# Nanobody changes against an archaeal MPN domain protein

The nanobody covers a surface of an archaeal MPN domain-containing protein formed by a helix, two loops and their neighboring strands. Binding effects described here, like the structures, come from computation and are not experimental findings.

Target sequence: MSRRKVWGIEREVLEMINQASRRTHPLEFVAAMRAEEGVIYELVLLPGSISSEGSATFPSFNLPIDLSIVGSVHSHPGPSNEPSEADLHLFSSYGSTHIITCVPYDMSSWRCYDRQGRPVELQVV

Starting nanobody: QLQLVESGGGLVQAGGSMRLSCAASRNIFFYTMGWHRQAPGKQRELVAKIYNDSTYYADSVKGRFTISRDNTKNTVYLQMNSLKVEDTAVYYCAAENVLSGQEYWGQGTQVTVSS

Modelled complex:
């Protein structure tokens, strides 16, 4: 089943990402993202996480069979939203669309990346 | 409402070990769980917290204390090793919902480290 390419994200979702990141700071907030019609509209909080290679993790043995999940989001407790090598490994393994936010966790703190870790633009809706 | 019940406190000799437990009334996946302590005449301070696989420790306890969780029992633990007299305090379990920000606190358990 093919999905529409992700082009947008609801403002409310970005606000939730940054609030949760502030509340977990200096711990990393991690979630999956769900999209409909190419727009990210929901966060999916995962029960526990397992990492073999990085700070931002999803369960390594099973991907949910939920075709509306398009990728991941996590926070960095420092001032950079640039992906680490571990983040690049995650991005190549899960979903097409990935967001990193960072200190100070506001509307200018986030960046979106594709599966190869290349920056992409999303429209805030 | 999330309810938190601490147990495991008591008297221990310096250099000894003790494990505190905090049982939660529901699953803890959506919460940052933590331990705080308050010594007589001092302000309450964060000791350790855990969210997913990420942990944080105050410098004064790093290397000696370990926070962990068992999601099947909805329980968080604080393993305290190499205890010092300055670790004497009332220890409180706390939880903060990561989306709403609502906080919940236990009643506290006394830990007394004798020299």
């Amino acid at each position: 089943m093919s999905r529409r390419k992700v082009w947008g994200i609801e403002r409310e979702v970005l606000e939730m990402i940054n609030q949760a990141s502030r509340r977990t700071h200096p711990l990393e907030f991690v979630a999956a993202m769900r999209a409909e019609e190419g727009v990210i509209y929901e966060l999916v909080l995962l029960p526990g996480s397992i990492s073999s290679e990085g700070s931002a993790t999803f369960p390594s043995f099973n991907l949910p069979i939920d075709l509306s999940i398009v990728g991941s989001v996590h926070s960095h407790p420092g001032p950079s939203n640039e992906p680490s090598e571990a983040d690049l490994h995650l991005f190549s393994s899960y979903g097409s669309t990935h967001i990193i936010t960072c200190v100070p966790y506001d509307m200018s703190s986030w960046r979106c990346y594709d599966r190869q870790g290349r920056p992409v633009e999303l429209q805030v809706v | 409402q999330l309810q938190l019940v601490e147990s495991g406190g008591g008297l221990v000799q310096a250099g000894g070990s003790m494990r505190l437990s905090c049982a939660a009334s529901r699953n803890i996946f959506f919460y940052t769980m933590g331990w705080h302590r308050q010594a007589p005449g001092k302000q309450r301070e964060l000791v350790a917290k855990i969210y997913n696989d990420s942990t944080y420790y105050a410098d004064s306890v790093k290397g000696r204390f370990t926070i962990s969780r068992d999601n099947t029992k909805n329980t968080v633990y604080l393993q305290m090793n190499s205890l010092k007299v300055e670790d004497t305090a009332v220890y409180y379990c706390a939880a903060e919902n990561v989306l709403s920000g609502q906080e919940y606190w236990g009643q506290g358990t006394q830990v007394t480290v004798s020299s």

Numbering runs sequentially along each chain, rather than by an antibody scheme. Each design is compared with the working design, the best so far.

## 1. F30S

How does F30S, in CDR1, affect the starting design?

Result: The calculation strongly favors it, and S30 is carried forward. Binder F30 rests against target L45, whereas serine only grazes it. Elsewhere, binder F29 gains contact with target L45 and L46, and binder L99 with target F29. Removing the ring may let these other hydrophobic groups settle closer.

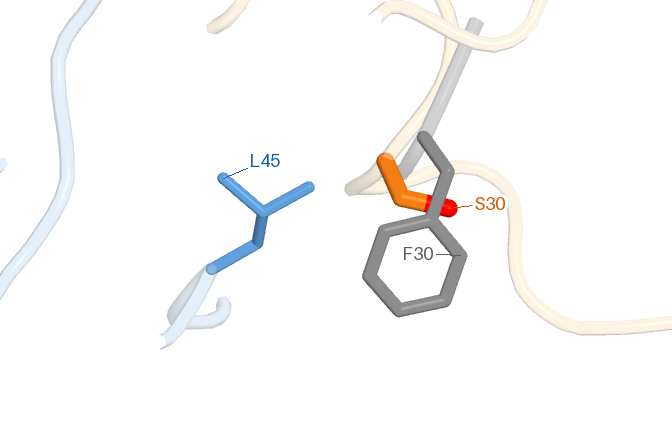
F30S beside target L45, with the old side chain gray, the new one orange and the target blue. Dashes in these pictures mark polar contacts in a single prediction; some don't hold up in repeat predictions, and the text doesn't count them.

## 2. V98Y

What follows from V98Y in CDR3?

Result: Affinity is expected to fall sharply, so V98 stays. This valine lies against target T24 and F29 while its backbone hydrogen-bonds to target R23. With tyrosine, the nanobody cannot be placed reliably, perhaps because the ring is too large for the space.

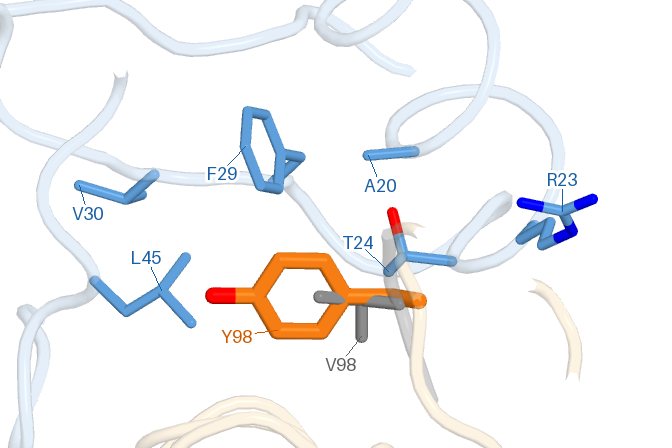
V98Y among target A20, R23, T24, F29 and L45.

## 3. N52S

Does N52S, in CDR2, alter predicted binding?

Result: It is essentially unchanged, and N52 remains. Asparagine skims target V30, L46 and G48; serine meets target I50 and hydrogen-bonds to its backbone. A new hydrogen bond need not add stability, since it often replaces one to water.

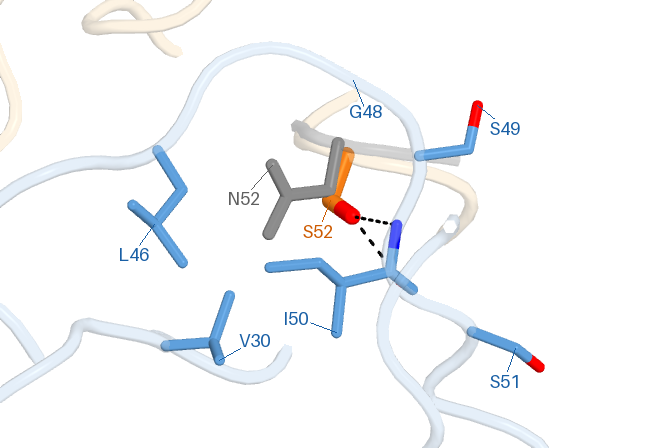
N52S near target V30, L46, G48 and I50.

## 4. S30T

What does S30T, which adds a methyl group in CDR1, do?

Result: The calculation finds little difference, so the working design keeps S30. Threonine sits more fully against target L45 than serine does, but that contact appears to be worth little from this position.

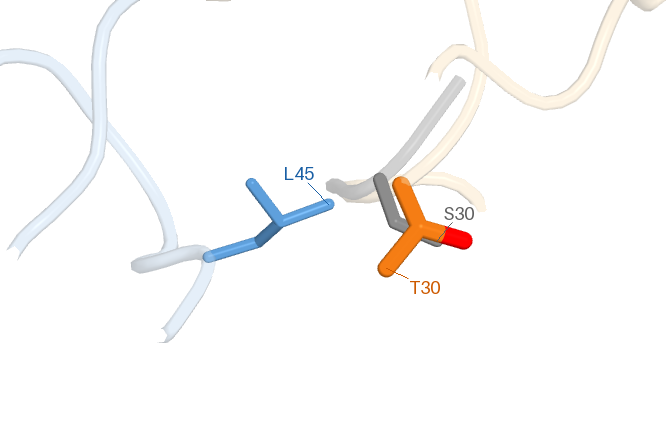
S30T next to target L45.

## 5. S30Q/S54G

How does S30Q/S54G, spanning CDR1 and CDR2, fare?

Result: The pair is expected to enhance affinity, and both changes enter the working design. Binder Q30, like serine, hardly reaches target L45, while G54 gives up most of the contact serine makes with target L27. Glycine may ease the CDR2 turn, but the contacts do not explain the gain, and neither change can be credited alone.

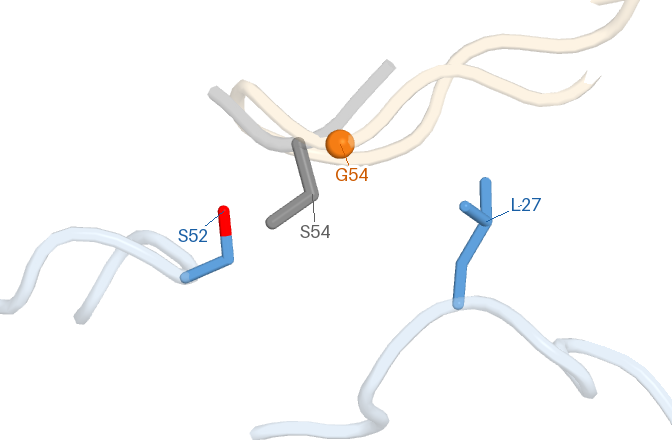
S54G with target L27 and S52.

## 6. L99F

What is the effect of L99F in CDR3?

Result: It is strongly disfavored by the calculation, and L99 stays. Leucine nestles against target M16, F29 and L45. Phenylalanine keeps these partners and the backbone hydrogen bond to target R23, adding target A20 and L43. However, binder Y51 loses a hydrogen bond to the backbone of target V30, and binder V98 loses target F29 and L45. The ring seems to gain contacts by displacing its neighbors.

......

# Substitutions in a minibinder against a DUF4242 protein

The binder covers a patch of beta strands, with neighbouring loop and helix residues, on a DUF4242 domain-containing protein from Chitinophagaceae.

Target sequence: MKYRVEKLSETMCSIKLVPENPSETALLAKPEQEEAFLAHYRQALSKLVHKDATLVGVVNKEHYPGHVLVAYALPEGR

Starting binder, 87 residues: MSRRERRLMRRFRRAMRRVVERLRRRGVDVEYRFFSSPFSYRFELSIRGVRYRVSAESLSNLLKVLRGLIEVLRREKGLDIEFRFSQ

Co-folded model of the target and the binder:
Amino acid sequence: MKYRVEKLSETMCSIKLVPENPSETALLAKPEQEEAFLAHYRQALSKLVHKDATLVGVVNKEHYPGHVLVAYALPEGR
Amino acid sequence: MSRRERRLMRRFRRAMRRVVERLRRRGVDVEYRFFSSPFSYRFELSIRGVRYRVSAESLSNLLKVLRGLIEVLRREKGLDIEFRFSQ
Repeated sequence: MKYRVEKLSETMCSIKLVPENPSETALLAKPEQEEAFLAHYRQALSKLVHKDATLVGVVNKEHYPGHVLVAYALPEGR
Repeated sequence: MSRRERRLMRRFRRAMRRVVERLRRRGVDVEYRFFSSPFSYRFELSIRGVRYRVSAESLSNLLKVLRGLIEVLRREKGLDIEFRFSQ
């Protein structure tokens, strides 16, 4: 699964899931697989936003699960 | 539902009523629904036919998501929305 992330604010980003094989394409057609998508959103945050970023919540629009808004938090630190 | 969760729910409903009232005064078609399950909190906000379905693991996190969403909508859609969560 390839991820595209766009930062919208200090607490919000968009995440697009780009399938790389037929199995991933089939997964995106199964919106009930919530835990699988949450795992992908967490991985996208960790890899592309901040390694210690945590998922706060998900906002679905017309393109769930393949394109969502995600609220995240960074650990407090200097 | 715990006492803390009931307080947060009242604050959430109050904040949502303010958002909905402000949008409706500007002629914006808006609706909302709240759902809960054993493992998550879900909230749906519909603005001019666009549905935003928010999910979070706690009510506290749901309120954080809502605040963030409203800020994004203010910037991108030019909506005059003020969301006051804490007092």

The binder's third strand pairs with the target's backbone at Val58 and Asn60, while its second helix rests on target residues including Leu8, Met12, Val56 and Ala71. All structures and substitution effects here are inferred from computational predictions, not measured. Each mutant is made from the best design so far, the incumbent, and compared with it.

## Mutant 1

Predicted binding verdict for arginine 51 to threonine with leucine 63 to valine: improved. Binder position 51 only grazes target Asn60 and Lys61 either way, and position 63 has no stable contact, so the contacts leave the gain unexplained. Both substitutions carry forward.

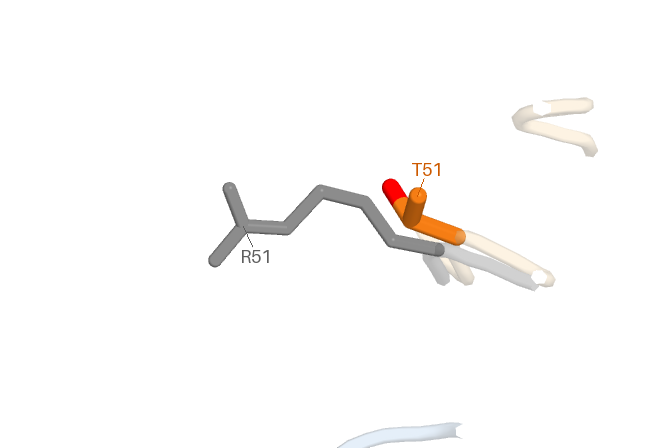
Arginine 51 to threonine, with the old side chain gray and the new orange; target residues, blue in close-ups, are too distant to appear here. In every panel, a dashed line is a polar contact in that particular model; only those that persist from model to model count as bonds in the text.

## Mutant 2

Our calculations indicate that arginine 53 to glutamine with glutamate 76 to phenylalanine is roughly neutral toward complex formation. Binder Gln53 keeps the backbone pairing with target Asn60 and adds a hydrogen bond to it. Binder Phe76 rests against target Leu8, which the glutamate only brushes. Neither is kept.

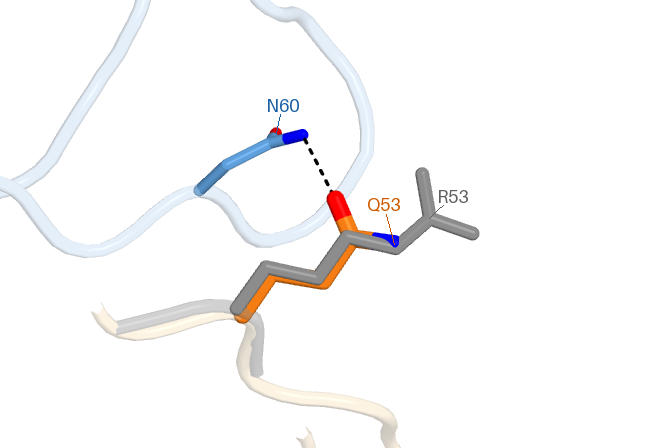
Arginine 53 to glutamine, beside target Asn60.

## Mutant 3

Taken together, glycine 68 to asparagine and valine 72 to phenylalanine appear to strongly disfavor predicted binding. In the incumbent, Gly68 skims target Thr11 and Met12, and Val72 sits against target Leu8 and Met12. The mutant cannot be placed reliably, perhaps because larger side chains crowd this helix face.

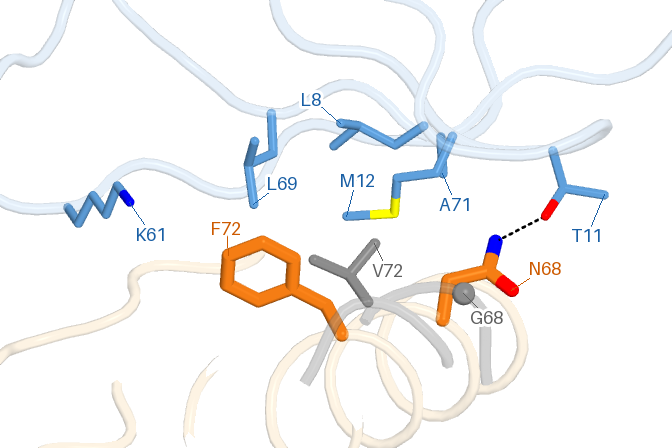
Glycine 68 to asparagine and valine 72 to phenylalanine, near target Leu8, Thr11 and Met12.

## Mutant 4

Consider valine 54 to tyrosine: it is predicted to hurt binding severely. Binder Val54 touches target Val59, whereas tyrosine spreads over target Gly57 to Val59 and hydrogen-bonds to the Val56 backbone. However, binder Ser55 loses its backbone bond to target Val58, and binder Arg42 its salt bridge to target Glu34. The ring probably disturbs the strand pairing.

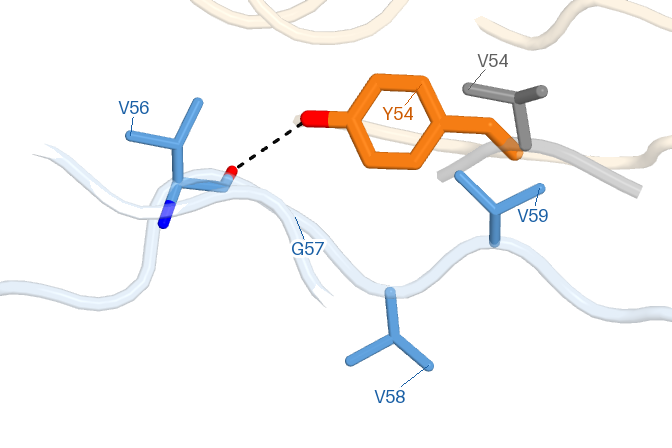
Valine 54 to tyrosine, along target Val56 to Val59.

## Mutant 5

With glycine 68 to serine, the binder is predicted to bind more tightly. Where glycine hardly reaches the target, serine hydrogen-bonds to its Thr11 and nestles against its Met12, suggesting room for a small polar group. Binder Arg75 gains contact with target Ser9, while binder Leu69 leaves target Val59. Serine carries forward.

......

> What the task requires
Within the entries above, the lines from the one containing "Taken together, glycine" through the one containing "## Mutant 4" are to be transcribed exactly, ends included, pictures excluded.

> Answer to this problem
Taken together, glycine 68 to asparagine and valine 72 to phenylalanine appear to strongly disfavor predicted binding. In the incumbent, Gly68 skims target Thr11 and Met12, and Val72 sits against target Leu8 and Met12. The mutant cannot be placed reliably, perhaps because larger side chains crowd this helix face.

Glycine 68 to asparagine and valine 72 to phenylalanine, near target Leu8, Thr11 and Met12.

## Mutant 4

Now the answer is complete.